[[ Provided material, beginning ]]

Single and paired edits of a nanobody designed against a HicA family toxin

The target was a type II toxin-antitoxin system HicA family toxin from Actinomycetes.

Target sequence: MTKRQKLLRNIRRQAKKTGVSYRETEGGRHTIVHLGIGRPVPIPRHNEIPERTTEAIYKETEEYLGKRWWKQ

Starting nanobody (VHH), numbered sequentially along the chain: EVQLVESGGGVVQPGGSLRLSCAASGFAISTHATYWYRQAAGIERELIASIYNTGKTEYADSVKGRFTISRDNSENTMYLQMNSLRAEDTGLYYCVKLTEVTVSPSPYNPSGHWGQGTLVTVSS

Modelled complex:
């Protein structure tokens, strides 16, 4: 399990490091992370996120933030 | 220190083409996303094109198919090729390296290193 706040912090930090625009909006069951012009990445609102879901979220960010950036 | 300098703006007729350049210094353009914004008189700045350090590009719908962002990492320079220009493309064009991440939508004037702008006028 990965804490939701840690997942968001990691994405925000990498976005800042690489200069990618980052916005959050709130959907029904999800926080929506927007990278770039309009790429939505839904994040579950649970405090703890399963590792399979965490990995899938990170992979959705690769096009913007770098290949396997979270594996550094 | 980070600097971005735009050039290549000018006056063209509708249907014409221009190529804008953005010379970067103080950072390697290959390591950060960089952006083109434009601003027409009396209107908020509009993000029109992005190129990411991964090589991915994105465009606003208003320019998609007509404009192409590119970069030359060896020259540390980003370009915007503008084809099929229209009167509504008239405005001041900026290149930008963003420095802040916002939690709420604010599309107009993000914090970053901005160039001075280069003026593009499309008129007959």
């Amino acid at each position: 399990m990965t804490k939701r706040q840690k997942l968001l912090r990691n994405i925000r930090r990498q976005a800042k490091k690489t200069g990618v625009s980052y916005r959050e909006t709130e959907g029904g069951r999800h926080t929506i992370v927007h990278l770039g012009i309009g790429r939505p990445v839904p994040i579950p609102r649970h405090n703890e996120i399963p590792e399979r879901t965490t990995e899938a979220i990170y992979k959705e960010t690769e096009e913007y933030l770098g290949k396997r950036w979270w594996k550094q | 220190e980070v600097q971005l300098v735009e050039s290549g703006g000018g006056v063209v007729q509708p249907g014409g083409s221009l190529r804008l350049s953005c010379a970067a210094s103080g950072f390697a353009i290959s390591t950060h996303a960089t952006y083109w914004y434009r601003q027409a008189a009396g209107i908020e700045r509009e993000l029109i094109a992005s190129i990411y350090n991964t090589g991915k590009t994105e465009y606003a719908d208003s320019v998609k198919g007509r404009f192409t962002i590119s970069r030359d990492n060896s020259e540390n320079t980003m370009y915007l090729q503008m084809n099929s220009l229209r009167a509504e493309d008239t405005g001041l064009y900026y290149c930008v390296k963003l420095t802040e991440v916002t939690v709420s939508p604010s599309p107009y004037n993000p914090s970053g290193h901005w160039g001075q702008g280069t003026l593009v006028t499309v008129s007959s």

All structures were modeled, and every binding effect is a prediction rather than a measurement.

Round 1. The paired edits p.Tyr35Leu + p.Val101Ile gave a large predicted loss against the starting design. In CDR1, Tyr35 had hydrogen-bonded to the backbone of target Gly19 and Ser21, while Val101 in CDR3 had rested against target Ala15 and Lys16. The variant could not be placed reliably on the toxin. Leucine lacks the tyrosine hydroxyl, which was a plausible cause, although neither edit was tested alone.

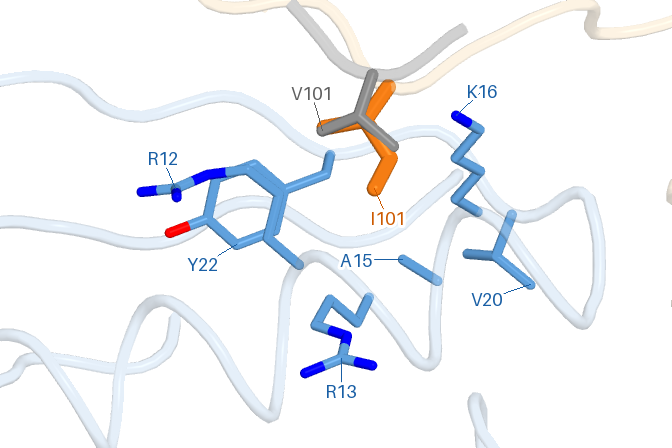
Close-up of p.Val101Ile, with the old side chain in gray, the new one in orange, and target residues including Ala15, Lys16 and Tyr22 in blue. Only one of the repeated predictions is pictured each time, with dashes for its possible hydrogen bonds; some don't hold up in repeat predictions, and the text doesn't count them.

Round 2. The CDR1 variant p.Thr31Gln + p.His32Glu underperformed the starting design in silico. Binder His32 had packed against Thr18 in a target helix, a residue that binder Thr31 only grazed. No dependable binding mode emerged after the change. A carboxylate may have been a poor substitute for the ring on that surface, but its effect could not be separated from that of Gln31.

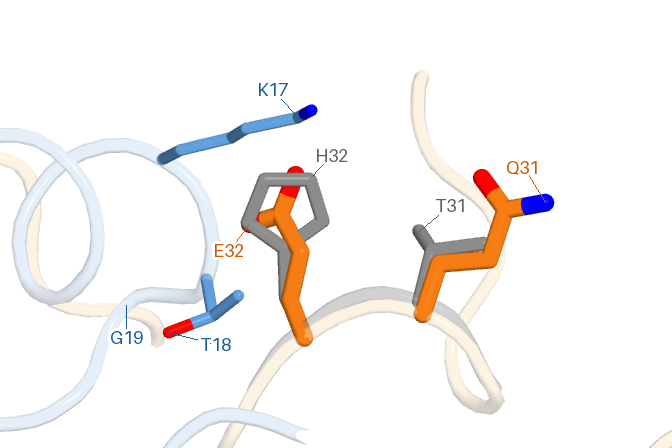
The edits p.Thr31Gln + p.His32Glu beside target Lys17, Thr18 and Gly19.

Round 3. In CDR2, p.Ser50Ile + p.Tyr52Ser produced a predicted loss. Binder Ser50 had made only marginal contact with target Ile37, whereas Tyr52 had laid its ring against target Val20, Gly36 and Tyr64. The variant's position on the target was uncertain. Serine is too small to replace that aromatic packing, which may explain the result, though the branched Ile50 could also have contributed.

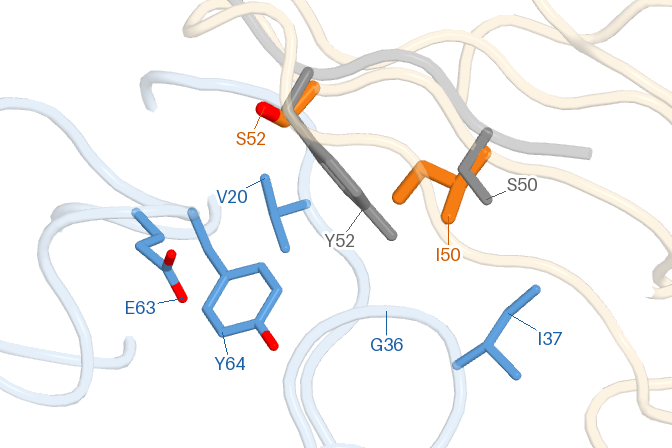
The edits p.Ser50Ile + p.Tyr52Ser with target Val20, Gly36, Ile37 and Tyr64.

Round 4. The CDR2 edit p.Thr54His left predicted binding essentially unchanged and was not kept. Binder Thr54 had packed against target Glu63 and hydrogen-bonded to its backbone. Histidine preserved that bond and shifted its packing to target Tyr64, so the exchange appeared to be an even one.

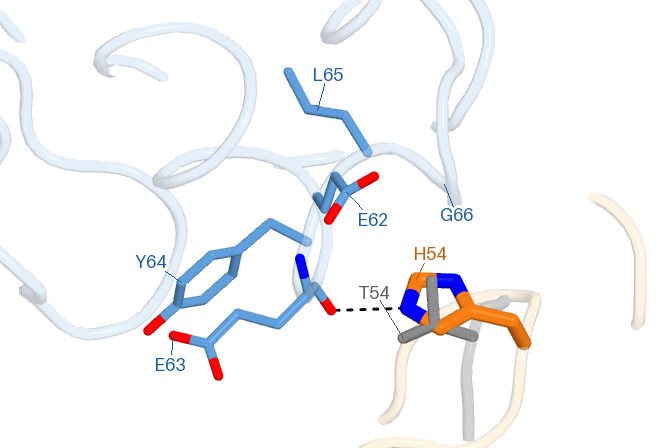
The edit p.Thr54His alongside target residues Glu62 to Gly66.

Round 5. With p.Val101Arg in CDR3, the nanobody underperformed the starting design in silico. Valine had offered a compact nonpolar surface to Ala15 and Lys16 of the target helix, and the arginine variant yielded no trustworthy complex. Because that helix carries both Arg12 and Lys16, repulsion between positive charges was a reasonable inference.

[[ Provided material, end ]]

▶ **How to complete this task**: Each line of the listing above should be retyped exactly, with no pictures.

▶ **Exercise output**:
Single and paired edits of a nanobody designed against a HicA family toxin

The target was a type II toxin-antitoxin system HicA family toxin from Actinomycetes.

Target sequence: MTKRQKLLRNIRRQAKKTGVSYRETEGGRHTIVHLGIGRPVPIPRHNEIPERTTEAIYKETEEYLGKRWWKQ

Starting nanobody (VHH), numbered sequentially along the chain: EVQLVESGGGVVQPGGSLRLSCAASGFAISTHATYWYRQAAGIERELIASIYNTGKTEYADSVKGRFTISRDNSENTMYLQMNSLRAEDTGLYYCVKLTEVTVSPSPYNPSGHWGQGTLVTVSS

Modelled complex:
């Protein structure tokens, strides 16, 4: 399990490091992370996120933030 | 220190083409996303094109198919090729390296290193 706040912090930090625009909006069951012009990445609102879901979220960010950036 | 300098703006007729350049210094353009914004008189700045350090590009719908962002990492320079220009493309064009991440939508004037702008006028 990965804490939701840690997942968001990691994405925000990498976005800042690489200069990618980052916005959050709130959907029904999800926080929506927007990278770039309009790429939505839904994040579950649970405090703890399963590792399979965490990995899938990170992979959705690769096009913007770098290949396997979270594996550094 | 980070600097971005735009050039290549000018006056063209509708249907014409221009190529804008953005010379970067103080950072390697290959390591950060960089952006083109434009601003027409009396209107908020509009993000029109992005190129990411991964090589991915994105465009606003208003320019998609007509404009192409590119970069030359060896020259540390980003370009915007503008084809099929229209009167509504008239405005001041900026290149930008963003420095802040916002939690709420604010599309107009993000914090970053901005160039001075280069003026593009499309008129007959």
């Amino acid at each position: 399990m990965t804490k939701r706040q840690k997942l968001l912090r990691n994405i925000r930090r990498q976005a800042k490091k690489t200069g990618v625009s980052y916005r959050e909006t709130e959907g029904g069951r999800h926080t929506i992370v927007h990278l770039g012009i309009g790429r939505p990445v839904p994040i579950p609102r649970h405090n703890e996120i399963p590792e399979r879901t965490t990995e899938a979220i990170y992979k959705e960010t690769e096009e913007y933030l770098g290949k396997r950036w979270w594996k550094q | 220190e980070v600097q971005l300098v735009e050039s290549g703006g000018g006056v063209v007729q509708p249907g014409g083409s221009l190529r804008l350049s953005c010379a970067a210094s103080g950072f390697a353009i290959s390591t950060h996303a960089t952006y083109w914004y434009r601003q027409a008189a009396g209107i908020e700045r509009e993000l029109i094109a992005s190129i990411y350090n991964t090589g991915k590009t994105e465009y606003a719908d208003s320019v998609k198919g007509r404009f192409t962002i590119s970069r030359d990492n060896s020259e540390n320079t980003m370009y915007l090729q503008m084809n099929s220009l229209r009167a509504e493309d008239t405005g001041l064009y900026y290149c930008v390296k963003l420095t802040e991440v916002t939690v709420s939508p604010s599309p107009y004037n993000p914090s970053g290193h901005w160039g001075q702008g280069t003026l593009v006028t499309v008129s007959s």

All structures were modeled, and every binding effect is a prediction rather than a measurement.

Round 1. The paired edits p.Tyr35Leu + p.Val101Ile gave a large predicted loss against the starting design. In CDR1, Tyr35 had hydrogen-bonded to the backbone of target Gly19 and Ser21, while Val101 in CDR3 had rested against target Ala15 and Lys16. The variant could not be placed reliably on the toxin. Leucine lacks the tyrosine hydroxyl, which was a plausible cause, although neither edit was tested alone.

Close-up of p.Val101Ile, with the old side chain in gray, the new one in orange, and target residues including Ala15, Lys16 and Tyr22 in blue. Only one of the repeated predictions is pictured each time, with dashes for its possible hydrogen bonds; some don't hold up in repeat predictions, and the text doesn't count them.

Round 2. The CDR1 variant p.Thr31Gln + p.His32Glu underperformed the starting design in silico. Binder His32 had packed against Thr18 in a target helix, a residue that binder Thr31 only grazed. No dependable binding mode emerged after the change. A carboxylate may have been a poor substitute for the ring on that surface, but its effect could not be separated from that of Gln31.

The edits p.Thr31Gln + p.His32Glu beside target Lys17, Thr18 and Gly19.

Round 3. In CDR2, p.Ser50Ile + p.Tyr52Ser produced a predicted loss. Binder Ser50 had made only marginal contact with target Ile37, whereas Tyr52 had laid its ring against target Val20, Gly36 and Tyr64. The variant's position on the target was uncertain. Serine is too small to replace that aromatic packing, which may explain the result, though the branched Ile50 could also have contributed.

The edits p.Ser50Ile + p.Tyr52Ser with target Val20, Gly36, Ile37 and Tyr64.

Round 4. The CDR2 edit p.Thr54His left predicted binding essentially unchanged and was not kept. Binder Thr54 had packed against target Glu63 and hydrogen-bonded to its backbone. Histidine preserved that bond and shifted its packing to target Tyr64, so the exchange appeared to be an even one.

The edit p.Thr54His alongside target residues Glu62 to Gly66.

Round 5. With p.Val101Arg in CDR3, the nanobody underperformed the starting design in silico. Valine had offered a compact nonpolar surface to Ala15 and Lys16 of the target helix, and the arginine variant yielded no trustworthy complex. Because that helix carries both Arg12 and Lys16, repulsion between positive charges was a reasonable inference.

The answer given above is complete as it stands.